Saved entries
%%
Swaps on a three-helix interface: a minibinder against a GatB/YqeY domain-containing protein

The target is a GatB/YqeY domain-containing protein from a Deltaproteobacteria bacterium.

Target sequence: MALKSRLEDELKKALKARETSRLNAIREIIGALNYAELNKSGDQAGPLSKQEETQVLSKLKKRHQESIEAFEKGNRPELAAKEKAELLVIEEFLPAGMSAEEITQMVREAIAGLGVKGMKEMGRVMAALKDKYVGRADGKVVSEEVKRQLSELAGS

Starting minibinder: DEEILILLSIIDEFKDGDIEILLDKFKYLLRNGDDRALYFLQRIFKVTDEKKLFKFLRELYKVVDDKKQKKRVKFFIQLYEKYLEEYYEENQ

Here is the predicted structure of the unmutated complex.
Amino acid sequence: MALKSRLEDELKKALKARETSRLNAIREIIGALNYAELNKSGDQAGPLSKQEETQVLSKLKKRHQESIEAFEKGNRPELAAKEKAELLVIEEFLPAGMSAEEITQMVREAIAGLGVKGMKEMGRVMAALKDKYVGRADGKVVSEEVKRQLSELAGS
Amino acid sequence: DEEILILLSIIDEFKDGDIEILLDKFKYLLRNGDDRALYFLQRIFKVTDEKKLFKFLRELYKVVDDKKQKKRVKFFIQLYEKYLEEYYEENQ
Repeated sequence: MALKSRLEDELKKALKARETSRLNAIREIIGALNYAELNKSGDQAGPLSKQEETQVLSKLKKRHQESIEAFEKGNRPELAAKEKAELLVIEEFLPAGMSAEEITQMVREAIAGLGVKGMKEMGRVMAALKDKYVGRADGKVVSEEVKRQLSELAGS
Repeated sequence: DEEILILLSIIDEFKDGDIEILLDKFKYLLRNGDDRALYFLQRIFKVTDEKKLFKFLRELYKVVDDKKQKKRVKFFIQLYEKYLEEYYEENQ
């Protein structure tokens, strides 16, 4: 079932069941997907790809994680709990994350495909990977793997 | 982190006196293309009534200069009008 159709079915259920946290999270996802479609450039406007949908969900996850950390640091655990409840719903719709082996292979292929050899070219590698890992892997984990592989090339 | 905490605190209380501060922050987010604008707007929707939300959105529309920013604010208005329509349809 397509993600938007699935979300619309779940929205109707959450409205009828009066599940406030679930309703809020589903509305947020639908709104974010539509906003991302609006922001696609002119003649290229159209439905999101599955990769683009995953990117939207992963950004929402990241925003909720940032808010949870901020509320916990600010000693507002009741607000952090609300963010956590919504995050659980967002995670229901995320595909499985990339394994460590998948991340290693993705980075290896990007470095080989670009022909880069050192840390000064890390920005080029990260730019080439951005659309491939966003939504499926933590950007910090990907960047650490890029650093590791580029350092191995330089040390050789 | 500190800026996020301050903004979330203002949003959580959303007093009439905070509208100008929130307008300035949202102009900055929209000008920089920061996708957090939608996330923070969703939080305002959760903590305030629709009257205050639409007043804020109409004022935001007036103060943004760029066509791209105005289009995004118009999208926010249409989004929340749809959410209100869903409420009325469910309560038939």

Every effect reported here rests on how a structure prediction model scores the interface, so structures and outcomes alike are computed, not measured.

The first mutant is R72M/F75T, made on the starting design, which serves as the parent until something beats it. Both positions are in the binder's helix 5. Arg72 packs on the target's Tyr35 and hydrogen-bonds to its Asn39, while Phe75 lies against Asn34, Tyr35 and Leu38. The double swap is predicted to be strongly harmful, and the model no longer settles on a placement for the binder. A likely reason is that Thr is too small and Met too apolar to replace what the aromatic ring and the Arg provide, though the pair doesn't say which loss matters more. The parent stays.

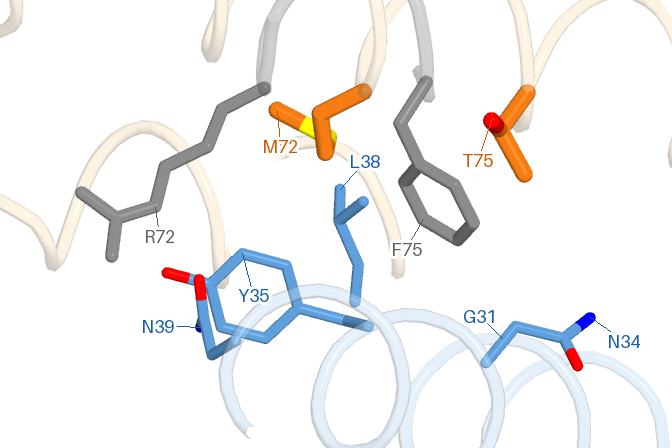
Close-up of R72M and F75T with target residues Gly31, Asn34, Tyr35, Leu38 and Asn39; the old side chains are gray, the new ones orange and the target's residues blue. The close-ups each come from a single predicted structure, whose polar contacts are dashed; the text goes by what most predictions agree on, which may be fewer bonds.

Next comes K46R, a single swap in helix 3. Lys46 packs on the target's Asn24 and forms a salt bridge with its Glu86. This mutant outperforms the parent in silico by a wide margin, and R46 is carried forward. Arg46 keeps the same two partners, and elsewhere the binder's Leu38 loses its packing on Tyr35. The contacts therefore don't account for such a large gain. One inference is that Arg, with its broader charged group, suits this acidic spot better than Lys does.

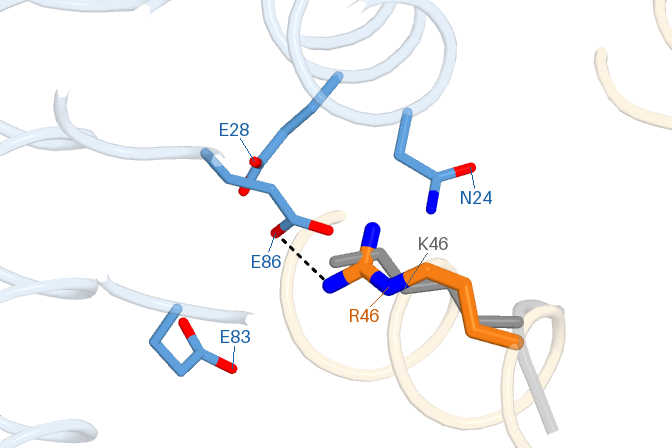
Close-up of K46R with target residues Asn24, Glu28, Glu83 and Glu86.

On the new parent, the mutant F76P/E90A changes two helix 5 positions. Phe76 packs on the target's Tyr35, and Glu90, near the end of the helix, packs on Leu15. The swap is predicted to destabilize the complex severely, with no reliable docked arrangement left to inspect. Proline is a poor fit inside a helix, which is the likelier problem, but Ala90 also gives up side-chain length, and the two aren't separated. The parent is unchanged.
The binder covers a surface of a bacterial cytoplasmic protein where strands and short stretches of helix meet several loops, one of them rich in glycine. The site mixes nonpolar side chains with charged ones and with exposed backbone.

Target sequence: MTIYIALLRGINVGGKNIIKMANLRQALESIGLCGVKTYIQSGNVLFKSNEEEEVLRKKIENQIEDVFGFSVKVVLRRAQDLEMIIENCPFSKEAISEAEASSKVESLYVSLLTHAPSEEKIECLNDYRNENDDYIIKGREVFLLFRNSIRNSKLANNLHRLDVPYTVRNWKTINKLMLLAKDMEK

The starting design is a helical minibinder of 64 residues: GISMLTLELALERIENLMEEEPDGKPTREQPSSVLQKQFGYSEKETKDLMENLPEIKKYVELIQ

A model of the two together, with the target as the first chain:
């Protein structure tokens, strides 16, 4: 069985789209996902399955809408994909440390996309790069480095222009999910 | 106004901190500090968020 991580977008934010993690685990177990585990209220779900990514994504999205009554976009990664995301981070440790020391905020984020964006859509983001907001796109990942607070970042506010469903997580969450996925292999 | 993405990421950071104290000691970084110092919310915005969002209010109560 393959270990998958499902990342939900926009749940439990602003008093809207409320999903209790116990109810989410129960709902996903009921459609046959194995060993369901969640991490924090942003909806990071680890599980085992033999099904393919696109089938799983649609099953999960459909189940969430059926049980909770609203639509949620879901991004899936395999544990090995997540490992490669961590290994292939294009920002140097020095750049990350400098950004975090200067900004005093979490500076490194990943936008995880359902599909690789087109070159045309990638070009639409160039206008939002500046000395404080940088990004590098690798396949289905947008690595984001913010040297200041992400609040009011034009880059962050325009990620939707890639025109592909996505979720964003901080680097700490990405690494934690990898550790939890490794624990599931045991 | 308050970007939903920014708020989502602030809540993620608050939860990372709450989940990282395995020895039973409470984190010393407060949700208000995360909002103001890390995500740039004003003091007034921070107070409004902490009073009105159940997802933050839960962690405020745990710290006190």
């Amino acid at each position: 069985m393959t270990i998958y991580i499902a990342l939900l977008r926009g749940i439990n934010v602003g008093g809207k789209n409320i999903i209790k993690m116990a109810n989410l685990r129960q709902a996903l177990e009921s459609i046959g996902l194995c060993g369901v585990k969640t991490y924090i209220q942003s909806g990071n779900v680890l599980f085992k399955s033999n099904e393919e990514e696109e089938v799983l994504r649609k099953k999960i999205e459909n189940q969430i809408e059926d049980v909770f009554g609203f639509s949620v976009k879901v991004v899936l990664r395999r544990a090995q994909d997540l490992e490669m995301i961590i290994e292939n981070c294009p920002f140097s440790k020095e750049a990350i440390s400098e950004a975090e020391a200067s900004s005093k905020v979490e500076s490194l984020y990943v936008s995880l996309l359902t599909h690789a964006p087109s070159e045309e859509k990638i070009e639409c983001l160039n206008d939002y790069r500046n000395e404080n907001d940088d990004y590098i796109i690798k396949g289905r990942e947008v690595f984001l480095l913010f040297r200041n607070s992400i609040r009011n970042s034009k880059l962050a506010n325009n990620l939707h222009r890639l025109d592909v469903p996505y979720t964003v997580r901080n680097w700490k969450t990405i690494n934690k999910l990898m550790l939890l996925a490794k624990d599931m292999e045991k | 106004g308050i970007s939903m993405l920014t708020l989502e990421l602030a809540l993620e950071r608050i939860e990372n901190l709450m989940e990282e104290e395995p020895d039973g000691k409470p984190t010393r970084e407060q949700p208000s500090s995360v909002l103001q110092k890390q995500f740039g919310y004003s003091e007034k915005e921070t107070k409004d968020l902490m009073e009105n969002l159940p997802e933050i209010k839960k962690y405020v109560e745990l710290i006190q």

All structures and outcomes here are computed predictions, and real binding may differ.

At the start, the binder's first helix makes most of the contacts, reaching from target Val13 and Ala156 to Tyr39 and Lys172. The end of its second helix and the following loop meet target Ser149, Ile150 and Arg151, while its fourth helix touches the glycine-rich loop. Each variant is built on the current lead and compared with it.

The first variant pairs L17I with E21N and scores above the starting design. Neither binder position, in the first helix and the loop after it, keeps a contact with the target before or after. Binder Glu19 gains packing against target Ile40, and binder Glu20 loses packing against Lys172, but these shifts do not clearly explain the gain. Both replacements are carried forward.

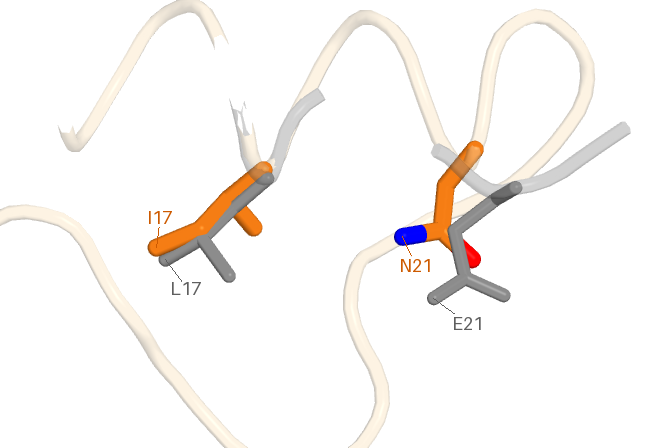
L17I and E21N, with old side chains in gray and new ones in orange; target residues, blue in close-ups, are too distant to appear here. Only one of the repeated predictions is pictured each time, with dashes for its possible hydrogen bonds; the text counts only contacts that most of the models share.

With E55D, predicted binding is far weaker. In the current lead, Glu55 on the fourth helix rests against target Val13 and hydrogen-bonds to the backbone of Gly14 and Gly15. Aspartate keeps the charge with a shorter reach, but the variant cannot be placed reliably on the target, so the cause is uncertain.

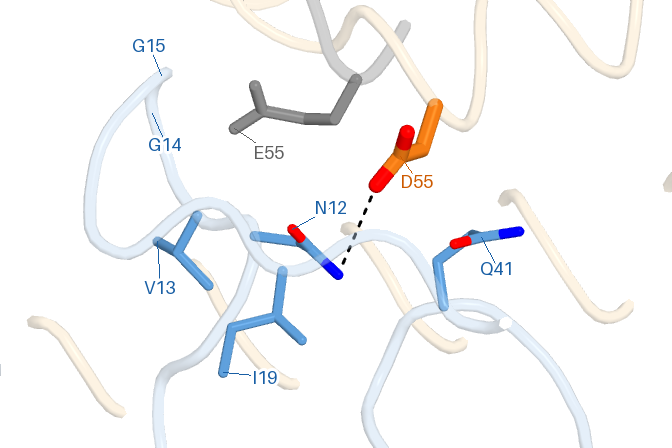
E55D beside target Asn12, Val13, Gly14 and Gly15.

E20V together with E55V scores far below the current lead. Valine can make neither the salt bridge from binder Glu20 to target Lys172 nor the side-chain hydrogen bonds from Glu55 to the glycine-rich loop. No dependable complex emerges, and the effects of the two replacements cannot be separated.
%%
§ WHAT IS BEING ASKED
Go through the entries above and report every line in which the word "domain" appears.

§ SOLUTION FOR THIS PROBLEM
Swaps on a three-helix interface: a minibinder against a GatB/YqeY domain-containing protein
The target is a GatB/YqeY domain-containing protein from a Deltaproteobacteria bacterium.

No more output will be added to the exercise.